Jest konserwatystą, a jednak LPR już zapowiedziała wniosek o jego odwołanie. Dlaczego? Ano dlatego, że zapowiedział wycofanie religii ze świadectw maturalnych. LPR przyrównała wręcz jego pracę z działalnością … SLD! To kolejna cecha Ryszarda Legutki – nigdy nie traktował wiary jako oręża walki i jako szaty do przykrycia pustych prokatolickich sloganów. Nie znajduję w żadnej inicjatywie poselskiej LPR tej kadencji niczego, co obroniłoby łacińską cywilizację. Nawet spór o aborcję był wywołany, mam wrażenie, nie dla osiągnięcia celu, ale tylko dla wywołania awantury.
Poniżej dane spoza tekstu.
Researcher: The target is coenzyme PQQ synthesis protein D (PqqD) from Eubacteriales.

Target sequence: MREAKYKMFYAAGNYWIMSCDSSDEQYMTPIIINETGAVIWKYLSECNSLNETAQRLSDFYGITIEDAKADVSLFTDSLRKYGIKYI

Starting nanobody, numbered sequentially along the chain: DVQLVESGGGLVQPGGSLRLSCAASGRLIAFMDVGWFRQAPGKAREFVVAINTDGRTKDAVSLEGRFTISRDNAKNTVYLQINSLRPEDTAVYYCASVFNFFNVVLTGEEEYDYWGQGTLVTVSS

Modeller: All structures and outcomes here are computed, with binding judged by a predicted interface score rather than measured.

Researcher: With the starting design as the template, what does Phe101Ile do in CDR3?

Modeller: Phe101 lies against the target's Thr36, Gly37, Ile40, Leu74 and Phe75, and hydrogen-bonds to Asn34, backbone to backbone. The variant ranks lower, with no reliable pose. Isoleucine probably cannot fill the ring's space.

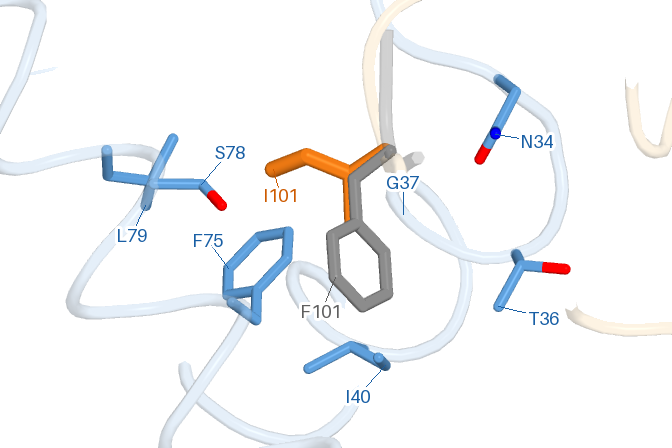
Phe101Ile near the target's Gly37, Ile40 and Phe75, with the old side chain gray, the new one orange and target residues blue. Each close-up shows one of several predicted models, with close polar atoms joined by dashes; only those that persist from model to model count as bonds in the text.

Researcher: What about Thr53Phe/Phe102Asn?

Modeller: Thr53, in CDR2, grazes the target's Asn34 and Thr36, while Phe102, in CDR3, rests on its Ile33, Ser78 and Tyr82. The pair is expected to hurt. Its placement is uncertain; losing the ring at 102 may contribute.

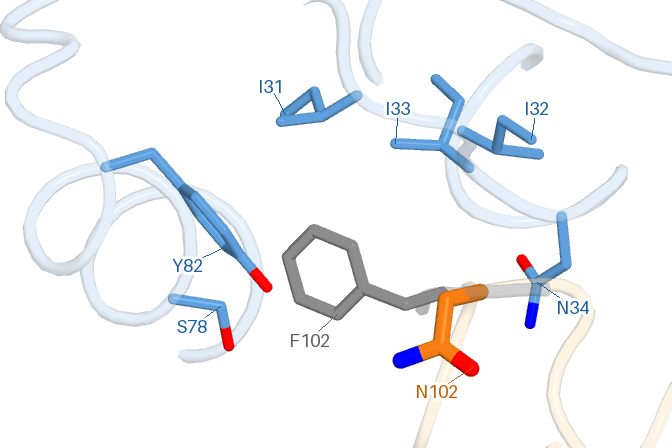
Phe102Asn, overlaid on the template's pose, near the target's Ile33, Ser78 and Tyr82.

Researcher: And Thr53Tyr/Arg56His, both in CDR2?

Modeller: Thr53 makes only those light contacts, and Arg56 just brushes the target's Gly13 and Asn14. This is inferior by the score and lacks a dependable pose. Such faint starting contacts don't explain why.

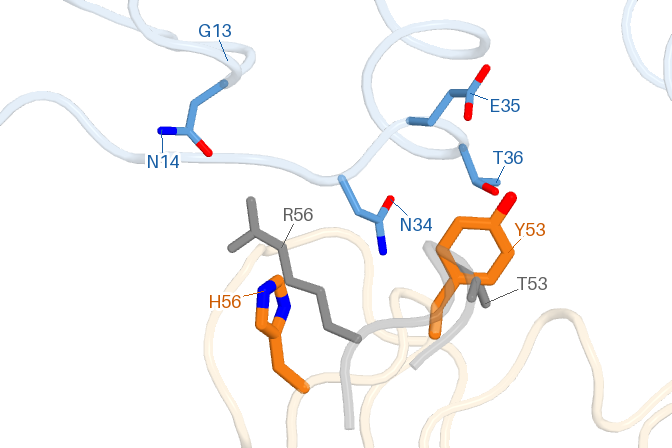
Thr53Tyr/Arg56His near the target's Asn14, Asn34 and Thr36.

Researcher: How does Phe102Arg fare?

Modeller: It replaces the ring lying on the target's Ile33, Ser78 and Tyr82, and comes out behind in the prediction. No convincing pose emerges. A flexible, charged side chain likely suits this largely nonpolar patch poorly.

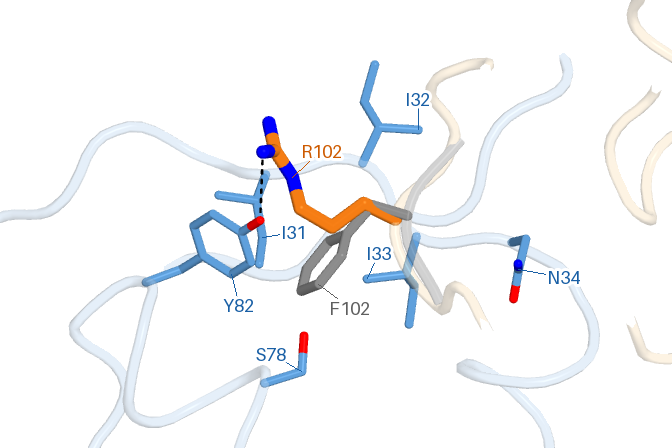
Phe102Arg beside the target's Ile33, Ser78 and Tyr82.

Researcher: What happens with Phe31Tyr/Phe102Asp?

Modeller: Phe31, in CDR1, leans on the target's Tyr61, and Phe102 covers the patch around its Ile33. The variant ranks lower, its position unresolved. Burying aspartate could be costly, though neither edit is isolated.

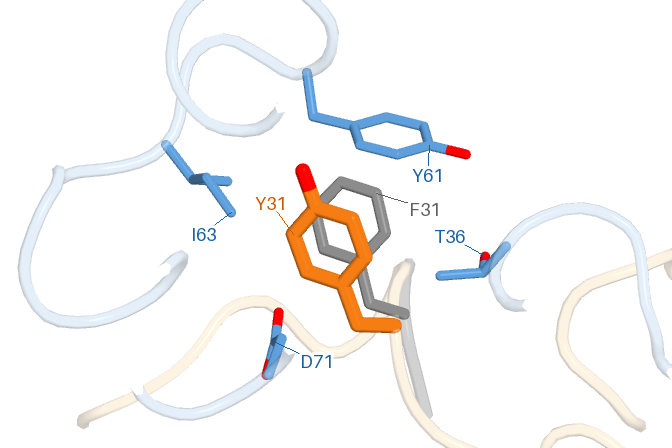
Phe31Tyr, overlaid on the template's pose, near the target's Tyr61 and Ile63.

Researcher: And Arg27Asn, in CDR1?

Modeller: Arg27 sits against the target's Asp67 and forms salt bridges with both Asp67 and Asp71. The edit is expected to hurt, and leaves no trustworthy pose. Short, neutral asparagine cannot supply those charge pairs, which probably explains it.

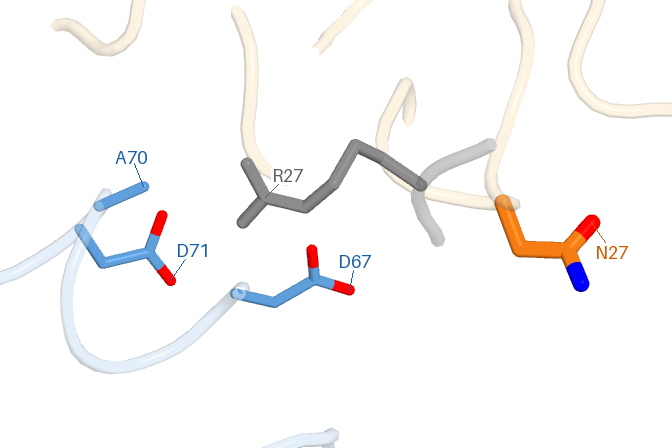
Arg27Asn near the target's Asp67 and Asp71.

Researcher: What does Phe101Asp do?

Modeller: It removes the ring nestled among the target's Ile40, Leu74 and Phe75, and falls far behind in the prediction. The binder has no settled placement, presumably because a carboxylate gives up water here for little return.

Sądzę jednak, że prof. Legutko więcej zrobi dla wiary i cywilizacji zachodniej niż krzykacze z LPR, czy może dziś już bardziej z LiSu. Zostawi najciekawszy pomysł wprowadzenia mundurków, ale też wycofa się z próby wprowadzenia zasady czytania fragmentów lektur. I bardzo dobrze! Nie można czytać klasyki we fragmentach – mówi Legutko – Co zostaje po przeczytaniu jednego rozdziału „Pana Wołodyjowskiego”?
Kanon lektur? Sądzę, że należy spodziewać się lekkiej korekty w stronę pozycji z kanonu europejskiej myśli konserwatywnej.
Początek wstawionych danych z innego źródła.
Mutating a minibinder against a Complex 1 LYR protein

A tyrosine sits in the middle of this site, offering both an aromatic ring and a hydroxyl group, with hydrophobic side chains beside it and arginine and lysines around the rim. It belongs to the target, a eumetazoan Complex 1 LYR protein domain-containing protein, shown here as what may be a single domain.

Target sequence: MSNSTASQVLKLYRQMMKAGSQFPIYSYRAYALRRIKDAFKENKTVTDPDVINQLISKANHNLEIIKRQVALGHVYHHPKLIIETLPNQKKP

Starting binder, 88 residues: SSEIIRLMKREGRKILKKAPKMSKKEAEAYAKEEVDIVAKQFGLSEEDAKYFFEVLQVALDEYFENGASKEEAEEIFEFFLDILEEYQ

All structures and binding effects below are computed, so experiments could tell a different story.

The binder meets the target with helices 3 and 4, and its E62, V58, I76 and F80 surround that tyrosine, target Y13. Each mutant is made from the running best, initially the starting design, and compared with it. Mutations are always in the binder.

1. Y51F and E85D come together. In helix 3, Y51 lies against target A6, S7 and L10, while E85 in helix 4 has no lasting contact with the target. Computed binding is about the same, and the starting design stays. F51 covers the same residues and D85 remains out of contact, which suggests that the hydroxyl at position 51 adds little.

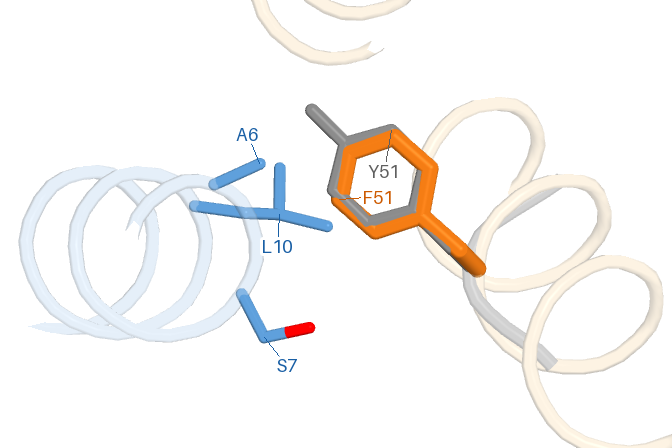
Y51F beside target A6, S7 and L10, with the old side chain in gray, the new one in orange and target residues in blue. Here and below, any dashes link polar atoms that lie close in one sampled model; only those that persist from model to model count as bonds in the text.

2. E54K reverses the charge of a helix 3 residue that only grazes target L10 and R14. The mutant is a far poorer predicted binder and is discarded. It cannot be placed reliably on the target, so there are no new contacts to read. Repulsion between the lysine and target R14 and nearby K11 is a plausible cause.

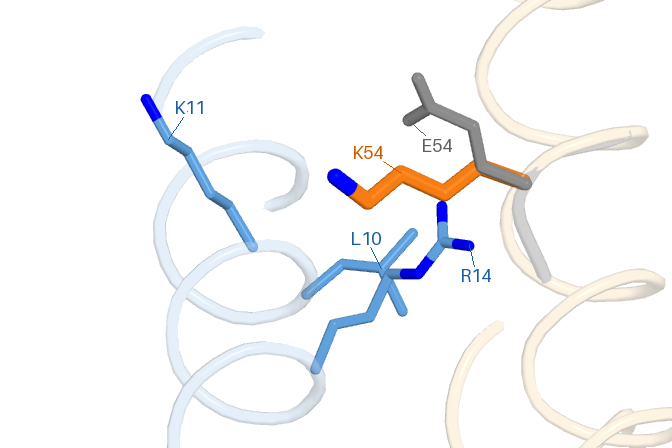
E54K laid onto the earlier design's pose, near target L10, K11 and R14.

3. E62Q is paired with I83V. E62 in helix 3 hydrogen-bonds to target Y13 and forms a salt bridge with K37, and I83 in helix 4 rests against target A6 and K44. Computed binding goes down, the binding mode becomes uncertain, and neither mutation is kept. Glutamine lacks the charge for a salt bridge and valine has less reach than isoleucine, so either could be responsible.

Mam nadzieję, że szybko pogrzebie chorą u zarania amnestię maturalną – to przecież jeden z najbardziej antywychowawczych pomysłów! Minister Legutko już na szczęście zapowiada zwrócenie uwagi na sprawę wychowania. Trzeba przerwać sytuację, gdy w szkole można pozostawać łobuzem właściwie bez żadnych konsekwencji.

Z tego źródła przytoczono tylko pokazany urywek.